In the case of a halftime show captured in broad daylight, there are probably more technical difficulties in creating atmospheres that are representative of each performer’s aesthetic and ethos – and perhaps that is not the case. was never planned. Still, the visuals of the show, other than Mary J. Blige’s dazzling boots and cowboy hat, were of course lackluster compared to what we’ve seen in recent years.
In a catchy moment that probably should have been placed near the end of the show, Dr. Dre was joined by Snoop Dogg to perform “California Love,” thankfully without a 2pac hologram. From there, we cut rather sharply to the hilarious image of 50 Cent hanging upside down from a ceiling and looking extremely uncomfortable, recreating the music video for “In Da Club.” Once his feet were on the ground, he performed the hit to a room of scantily clad dancers.
So far, much of the show’s excitement has been down to the song choice and college flashbacks that these top 40 hits have evoked. But Mary J. Blige finally brought the theatrical aspect of the show with “Family Affair” and a moving rendition of “No More Drama” that ended with her collapsing to the ground, as any soulful live performance should prompt. . Her presence was certainly missed throughout the series, given her magnetism and the amount of success she’s garnered throughout her career. Plus, many of us watched her perform a jaw-dropping mix of hits at the BET Awards in 2019 when she received a lifetime achievement honor. It’s a shame the NFL didn’t think it deserved to have this moment to itself.
Kendrick Lamar’s efforts to host the show matched those of Blige, as he recreated what looked like a garden show with backup male dancers all rocking dyed blonde hair. He performed his most catchy hits “mAAd city” and “alright”, the latter of which the crowd went wild. Remarkably, the lyrics “and we hate po-po” were censored from the song, a disappointing and predictable bargain for a mainstream event like this. (On the other hand, Dr. Dre was able to say “still don’t like the police” on “Still DRE” later.) Rather ominously, Lamar ended his set by switching to “Forgot About Dre,” taking us into the one of the worst moments of the night.

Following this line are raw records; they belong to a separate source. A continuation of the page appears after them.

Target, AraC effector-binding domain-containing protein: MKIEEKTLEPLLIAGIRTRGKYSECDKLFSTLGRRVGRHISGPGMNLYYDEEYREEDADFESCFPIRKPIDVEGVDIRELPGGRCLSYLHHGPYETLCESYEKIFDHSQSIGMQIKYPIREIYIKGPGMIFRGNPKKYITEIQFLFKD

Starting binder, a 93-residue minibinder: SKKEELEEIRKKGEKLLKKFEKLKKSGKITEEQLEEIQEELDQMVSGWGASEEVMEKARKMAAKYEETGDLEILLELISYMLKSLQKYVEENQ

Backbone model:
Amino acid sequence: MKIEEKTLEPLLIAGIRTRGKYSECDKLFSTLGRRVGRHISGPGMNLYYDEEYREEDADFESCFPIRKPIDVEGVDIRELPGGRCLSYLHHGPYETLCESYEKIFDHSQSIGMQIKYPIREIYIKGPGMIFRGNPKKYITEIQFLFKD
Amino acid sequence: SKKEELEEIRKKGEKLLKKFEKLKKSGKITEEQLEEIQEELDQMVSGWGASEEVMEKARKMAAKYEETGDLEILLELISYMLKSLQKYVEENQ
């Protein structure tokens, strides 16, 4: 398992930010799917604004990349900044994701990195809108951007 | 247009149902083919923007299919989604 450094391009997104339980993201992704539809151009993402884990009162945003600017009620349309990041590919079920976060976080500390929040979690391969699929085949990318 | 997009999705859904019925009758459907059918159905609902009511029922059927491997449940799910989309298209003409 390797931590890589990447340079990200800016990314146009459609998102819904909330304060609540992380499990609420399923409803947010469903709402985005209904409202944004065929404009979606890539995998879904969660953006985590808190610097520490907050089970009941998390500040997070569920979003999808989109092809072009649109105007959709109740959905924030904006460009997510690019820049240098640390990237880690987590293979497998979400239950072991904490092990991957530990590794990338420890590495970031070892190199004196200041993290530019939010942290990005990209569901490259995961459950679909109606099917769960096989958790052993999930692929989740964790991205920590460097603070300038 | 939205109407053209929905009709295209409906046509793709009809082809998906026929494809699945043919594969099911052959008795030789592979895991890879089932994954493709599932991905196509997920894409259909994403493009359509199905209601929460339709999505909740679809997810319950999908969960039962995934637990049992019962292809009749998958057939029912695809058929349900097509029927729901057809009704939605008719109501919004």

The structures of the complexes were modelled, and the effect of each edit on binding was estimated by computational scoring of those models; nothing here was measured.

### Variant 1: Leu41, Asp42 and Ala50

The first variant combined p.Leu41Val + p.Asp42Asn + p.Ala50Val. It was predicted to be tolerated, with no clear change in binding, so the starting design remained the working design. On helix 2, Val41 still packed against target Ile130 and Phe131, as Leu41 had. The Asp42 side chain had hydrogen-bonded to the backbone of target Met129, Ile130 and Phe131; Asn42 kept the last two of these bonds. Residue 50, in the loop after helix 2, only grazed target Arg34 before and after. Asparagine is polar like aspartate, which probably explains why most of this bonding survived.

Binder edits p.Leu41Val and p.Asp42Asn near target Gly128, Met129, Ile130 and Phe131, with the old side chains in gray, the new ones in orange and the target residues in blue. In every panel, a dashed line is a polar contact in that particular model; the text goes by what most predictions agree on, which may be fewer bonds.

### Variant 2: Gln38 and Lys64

Speaking of crowd reactions, SoFi Stadium seemed less enthused when Slim Shady showed up to perform the most predictable track he could pick, “Lose Yourself,” in the same old, worn-out hoodie. There really isn’t much to observe about this particular moment, as it was as boring and cringe-worthy as his last pre-pandemic Oscars ambush. Hopefully no more global disasters will occur after this performance.

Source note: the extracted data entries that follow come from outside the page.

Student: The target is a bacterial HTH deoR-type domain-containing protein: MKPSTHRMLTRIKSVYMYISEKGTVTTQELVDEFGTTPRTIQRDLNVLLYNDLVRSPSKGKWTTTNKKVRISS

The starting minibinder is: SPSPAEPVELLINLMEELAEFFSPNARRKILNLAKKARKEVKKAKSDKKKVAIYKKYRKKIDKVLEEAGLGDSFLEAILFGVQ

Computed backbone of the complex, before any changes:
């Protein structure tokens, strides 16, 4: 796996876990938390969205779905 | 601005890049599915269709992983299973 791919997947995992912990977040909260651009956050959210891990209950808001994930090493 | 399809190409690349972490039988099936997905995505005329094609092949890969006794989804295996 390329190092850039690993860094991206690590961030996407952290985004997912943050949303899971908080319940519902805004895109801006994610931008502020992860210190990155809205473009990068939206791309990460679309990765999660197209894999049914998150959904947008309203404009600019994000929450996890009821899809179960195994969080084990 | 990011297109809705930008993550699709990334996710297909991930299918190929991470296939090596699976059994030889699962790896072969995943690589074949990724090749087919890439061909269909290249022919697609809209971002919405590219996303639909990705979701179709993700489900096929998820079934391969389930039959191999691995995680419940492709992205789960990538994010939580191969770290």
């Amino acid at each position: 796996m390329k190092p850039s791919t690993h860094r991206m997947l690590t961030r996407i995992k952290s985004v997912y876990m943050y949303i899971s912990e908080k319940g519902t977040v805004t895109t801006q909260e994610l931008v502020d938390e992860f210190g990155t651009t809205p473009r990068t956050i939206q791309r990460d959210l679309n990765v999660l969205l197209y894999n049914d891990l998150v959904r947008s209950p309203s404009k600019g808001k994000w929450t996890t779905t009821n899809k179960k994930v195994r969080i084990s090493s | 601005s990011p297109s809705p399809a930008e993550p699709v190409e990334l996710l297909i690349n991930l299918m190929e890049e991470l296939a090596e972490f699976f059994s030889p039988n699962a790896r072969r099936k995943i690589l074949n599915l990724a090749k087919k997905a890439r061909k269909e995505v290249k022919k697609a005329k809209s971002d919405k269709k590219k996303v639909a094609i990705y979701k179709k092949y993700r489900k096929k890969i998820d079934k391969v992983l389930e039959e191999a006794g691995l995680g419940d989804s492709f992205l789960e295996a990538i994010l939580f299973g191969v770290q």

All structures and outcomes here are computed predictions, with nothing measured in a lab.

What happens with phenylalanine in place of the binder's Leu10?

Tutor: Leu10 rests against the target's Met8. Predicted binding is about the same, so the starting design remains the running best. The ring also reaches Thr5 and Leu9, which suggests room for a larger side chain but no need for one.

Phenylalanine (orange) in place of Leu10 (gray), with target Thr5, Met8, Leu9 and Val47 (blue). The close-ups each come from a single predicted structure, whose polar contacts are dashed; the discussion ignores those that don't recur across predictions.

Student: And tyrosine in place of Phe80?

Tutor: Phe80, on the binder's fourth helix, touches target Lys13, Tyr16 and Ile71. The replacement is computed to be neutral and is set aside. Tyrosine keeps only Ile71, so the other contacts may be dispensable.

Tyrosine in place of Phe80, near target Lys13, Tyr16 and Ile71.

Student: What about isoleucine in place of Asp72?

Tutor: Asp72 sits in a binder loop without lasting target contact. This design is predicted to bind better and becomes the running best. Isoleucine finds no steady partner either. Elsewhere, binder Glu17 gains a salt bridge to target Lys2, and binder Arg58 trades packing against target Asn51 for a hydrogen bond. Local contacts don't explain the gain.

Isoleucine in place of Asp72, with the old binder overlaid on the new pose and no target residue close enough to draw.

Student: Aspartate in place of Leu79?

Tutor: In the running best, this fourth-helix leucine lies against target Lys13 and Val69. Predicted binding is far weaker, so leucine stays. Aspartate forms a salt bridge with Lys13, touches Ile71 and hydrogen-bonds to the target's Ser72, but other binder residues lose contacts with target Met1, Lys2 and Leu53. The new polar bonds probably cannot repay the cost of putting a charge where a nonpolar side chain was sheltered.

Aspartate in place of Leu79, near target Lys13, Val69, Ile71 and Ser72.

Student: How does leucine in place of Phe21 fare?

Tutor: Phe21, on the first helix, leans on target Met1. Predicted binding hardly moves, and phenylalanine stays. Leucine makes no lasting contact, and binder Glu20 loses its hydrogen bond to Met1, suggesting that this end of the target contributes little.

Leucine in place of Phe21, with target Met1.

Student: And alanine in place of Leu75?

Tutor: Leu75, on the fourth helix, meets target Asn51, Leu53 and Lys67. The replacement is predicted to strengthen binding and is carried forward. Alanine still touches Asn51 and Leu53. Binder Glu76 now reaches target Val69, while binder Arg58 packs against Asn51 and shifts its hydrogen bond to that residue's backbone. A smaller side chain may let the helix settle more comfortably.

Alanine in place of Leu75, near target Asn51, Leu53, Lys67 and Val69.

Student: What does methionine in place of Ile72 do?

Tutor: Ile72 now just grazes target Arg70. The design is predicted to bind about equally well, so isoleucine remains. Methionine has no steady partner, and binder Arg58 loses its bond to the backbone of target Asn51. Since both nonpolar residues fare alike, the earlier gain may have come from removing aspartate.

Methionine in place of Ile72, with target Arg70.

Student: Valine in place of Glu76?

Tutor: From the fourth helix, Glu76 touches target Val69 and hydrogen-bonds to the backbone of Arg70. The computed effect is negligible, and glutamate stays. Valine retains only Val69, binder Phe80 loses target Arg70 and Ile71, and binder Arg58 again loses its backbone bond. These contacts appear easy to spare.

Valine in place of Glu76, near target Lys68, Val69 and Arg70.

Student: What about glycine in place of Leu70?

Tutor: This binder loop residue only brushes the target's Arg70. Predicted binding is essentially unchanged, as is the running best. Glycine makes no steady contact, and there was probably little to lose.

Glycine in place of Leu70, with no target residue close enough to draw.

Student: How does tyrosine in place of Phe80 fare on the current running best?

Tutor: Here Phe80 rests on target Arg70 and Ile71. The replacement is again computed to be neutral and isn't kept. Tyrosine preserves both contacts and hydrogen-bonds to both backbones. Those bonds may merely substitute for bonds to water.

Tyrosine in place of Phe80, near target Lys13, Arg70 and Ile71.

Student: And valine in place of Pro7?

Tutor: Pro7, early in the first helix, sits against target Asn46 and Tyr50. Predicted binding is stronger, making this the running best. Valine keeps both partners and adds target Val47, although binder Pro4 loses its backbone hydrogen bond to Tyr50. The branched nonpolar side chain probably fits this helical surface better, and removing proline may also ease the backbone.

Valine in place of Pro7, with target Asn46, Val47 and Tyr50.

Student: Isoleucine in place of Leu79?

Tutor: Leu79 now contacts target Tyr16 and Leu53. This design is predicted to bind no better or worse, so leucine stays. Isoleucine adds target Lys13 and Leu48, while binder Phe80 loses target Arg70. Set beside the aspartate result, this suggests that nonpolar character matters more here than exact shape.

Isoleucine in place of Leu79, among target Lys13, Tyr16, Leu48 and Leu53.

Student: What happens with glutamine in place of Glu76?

For all the good memories it may have brought, this year’s halftime show was pretty mediocre and forgettable amid a previous decade of jaw-dropping performances and artists who went all out. . Plus, it’s unfortunate that a hip-hop landmark celebration had to include an artist with a well-known history of physically abusing women and another who was recently charged with sexual assault. If anything, tonight proved that going with female headliners is a safer bet on many levels.